蛋白酶筛选方法的原理

我们实验室开发的蛋白酶筛选方法的原理：

展示了蛋白质的噬菌体通过N端的组氨酸标签与镍基质结合（步骤1）；用蛋白酶处理结合后的噬菌体，展示了对蛋白酶作用敏感的蛋白质的噬菌体被从基质上切除，并被洗涤下来（步骤2）；然后从镍基质上将展示了蛋白质的、能抵抗蛋白酶作用并因此保持与基质结合的噬菌体洗脱下来（步骤3）；将这些噬菌体扩增，以供进一步的筛选或DNA序列测定（步骤4） 用噬菌体展示进行蛋白酶筛选的两种方法的对比： （a）我们实验室开发的基于亲和性的方法；（b）Plackthun/Schmid小组和Winter小组描述的将蛋白质的酶解和噬菌体的感染力相结合的方法

从某种角度来看，这一步骤在原理上与底物噬菌体展示相似，该文库（这种情况下为线性肽）也被展示在亲和性标签和pⅢ之间，从而能固定于固体基质上。然而，在这种情况下用特异性蛋白酶进行处理是为了鉴定底物特异性，被切割的肽随后被鉴定为酶的底物。相反，我们设计的方法是用来筛选由于折叠而具有抵抗蛋白酶作用的蛋白质，尽管它们含有蛋白酶酶切位点。

如前所述，还有另外两个小组也成功开发出使用噬菌体展示技术和蛋白酶解筛选出稳定的蛋白质的方法。在这些方法中，亲和性标签不是必需的，但是被展示蛋白的酶解和噬菌体的感染力（infectivity）是直接相关的。目标蛋白插入到pⅢ蛋白具有感染力的N端结构域（N1、N2）与锚定在噬菌体上的C端结构域之间。因为N端结构域是噬菌体感染进入大肠杆菌所必需的，如果由于插入的接头被蛋白酶水解而使得这些结构域被切除，则会导致噬菌体失去感染力。因此，经过蛋白酶筛选之后，只有那些展示了能抵抗蛋白酶作用的稳定蛋白质的噬菌体才能增殖。

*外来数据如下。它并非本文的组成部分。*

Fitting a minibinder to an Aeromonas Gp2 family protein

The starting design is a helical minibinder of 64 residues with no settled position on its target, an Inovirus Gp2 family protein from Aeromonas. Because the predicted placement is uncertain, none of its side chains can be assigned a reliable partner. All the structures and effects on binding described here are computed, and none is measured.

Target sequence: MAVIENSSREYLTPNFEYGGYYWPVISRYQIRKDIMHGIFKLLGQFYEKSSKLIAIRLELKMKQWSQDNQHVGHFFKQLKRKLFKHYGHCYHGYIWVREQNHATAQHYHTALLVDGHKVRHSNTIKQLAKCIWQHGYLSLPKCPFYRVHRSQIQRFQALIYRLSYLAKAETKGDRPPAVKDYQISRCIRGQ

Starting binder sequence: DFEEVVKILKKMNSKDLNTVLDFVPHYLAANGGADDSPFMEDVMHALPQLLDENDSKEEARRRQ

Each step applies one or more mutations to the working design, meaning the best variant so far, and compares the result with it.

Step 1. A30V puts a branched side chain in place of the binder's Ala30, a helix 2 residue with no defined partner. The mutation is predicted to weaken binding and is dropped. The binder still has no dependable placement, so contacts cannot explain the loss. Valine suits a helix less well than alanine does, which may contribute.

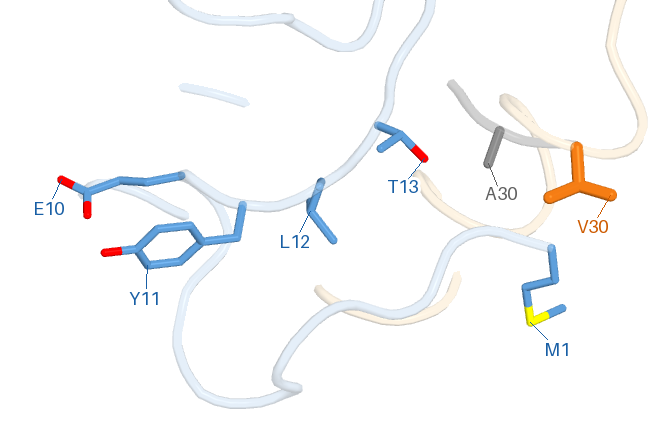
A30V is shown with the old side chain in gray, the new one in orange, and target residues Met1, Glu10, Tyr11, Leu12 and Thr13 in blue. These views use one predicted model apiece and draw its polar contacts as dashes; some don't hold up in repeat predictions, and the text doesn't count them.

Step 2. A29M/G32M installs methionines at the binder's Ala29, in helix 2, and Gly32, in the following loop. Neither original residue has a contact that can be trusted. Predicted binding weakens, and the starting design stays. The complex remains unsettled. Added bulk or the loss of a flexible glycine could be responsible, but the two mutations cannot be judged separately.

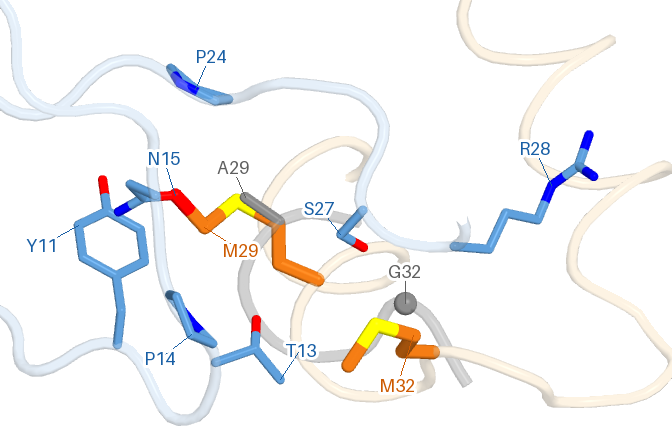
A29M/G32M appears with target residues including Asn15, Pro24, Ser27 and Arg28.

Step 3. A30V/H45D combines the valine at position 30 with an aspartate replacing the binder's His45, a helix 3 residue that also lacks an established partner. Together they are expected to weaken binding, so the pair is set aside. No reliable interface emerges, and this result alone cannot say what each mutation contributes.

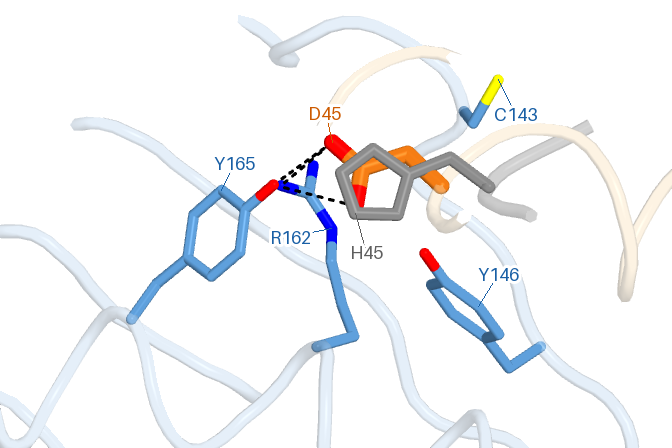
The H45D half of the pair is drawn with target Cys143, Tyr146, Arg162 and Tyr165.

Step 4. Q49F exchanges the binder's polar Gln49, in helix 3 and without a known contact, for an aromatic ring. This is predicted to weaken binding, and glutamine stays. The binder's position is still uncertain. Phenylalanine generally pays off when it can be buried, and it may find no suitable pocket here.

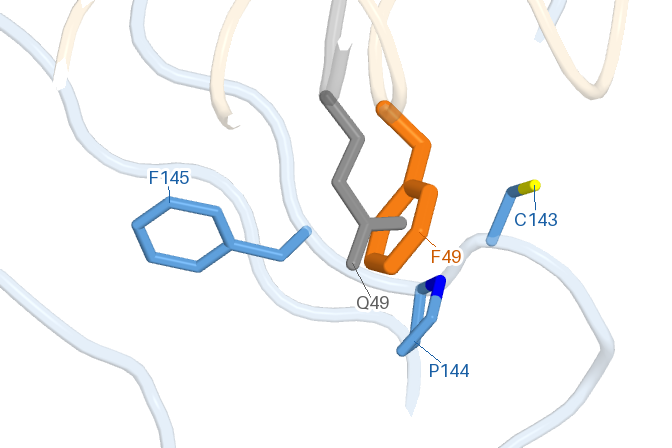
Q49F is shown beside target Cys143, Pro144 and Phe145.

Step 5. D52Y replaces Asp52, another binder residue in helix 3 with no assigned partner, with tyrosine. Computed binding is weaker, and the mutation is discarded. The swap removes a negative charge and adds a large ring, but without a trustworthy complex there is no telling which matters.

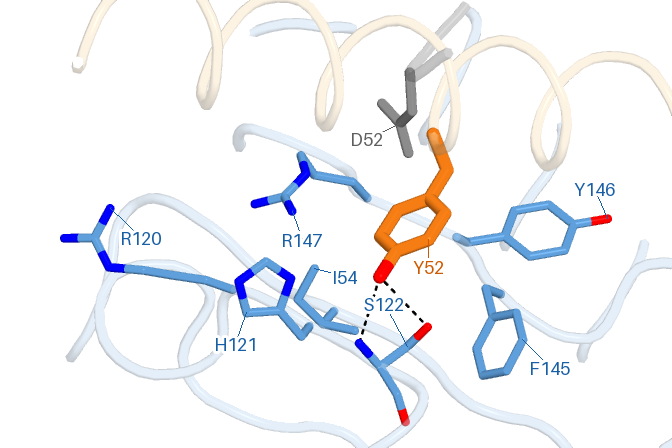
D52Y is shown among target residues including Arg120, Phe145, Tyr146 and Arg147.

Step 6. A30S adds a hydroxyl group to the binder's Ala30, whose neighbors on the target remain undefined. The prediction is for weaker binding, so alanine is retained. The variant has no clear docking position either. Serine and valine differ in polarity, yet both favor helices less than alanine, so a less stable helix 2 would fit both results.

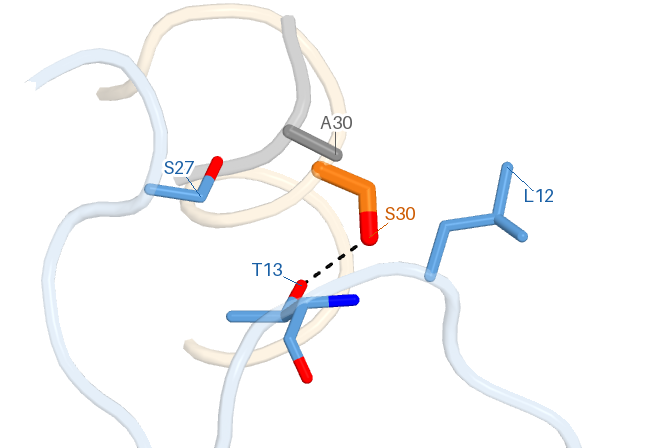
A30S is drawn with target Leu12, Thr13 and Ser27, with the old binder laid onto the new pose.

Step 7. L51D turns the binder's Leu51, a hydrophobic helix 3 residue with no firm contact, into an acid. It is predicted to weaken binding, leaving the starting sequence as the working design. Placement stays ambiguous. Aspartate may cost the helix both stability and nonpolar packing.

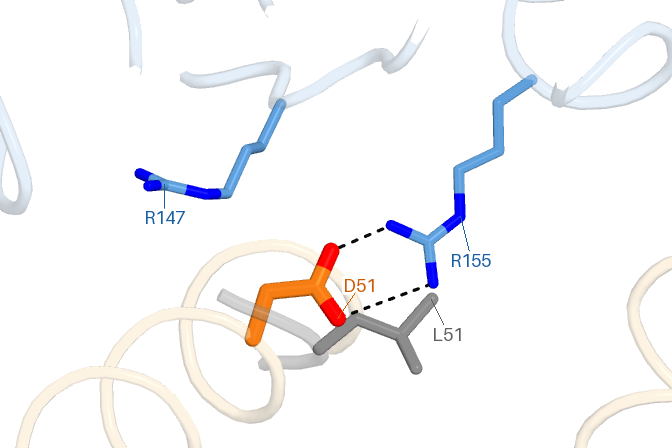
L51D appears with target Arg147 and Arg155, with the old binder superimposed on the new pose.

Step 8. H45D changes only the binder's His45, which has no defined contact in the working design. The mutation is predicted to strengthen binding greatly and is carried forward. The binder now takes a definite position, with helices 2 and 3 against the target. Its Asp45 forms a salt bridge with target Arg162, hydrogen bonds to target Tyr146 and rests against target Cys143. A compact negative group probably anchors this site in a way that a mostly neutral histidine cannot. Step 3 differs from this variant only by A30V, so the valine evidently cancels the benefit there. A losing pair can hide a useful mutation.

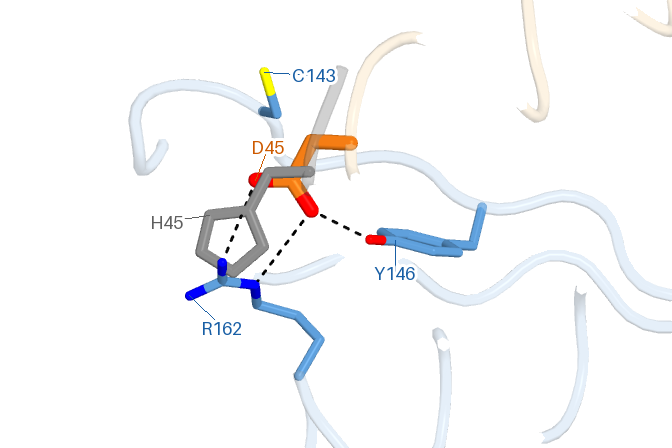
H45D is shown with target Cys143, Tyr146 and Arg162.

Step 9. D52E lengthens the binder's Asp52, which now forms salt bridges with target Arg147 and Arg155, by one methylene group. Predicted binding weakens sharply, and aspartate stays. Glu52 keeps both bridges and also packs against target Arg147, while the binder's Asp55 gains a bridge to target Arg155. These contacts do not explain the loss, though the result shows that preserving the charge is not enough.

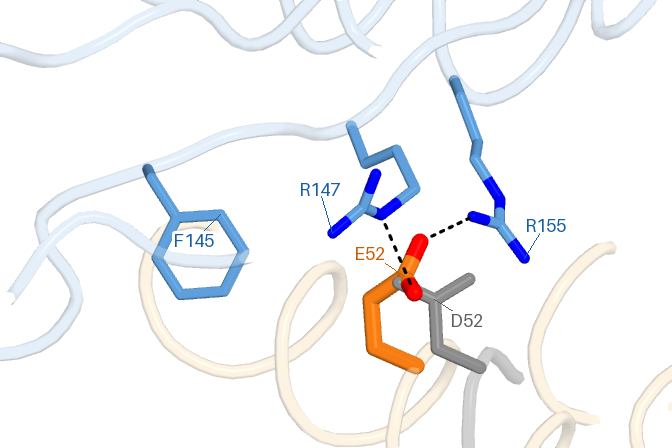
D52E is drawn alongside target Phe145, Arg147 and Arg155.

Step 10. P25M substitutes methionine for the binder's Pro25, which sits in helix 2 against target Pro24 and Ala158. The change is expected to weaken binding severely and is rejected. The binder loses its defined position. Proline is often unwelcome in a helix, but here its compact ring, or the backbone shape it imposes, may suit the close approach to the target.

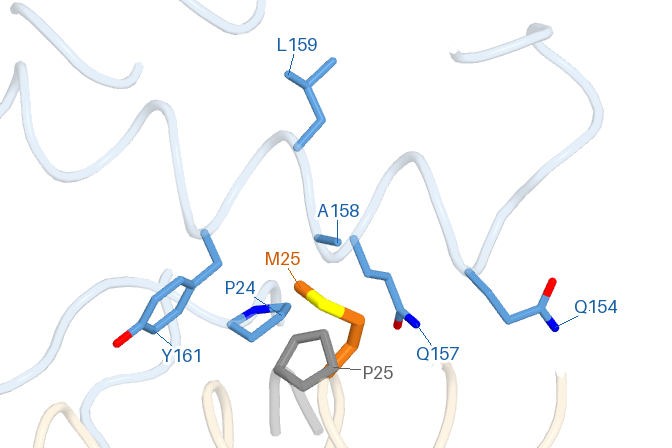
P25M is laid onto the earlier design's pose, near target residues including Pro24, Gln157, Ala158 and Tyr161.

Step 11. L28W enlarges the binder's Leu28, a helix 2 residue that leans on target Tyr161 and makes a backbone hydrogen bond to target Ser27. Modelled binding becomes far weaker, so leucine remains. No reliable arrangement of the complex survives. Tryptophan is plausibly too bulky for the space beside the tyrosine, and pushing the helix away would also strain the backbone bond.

Pltiekthun/Schmid小组和Winter小组的方法有一个潜在的缺点：它们与常规的单价展示无法谐调。这是因为在展示噬菌体上存在着野生型pⅢ蛋白，这会使得它们被筛选及增兰?而不管pⅢ—融合蛋白是否已经被切除，从而造成假阳性。Sieber等人通过另一个噬菌体系统来解决该问题，在该系统中，所有拷贝的pⅢ蛋白都与目标蛋白相融合（如多价展示系统）。相反，在筛选中要使噬菌体丧失感染力则要求所有拷贝的被展示蛋白都被酶切。Kristensen和Winter通过构建能提供蛋白酶敏感性的pⅢ蛋白的辅助噬菌体巧妙地克服了这个难题。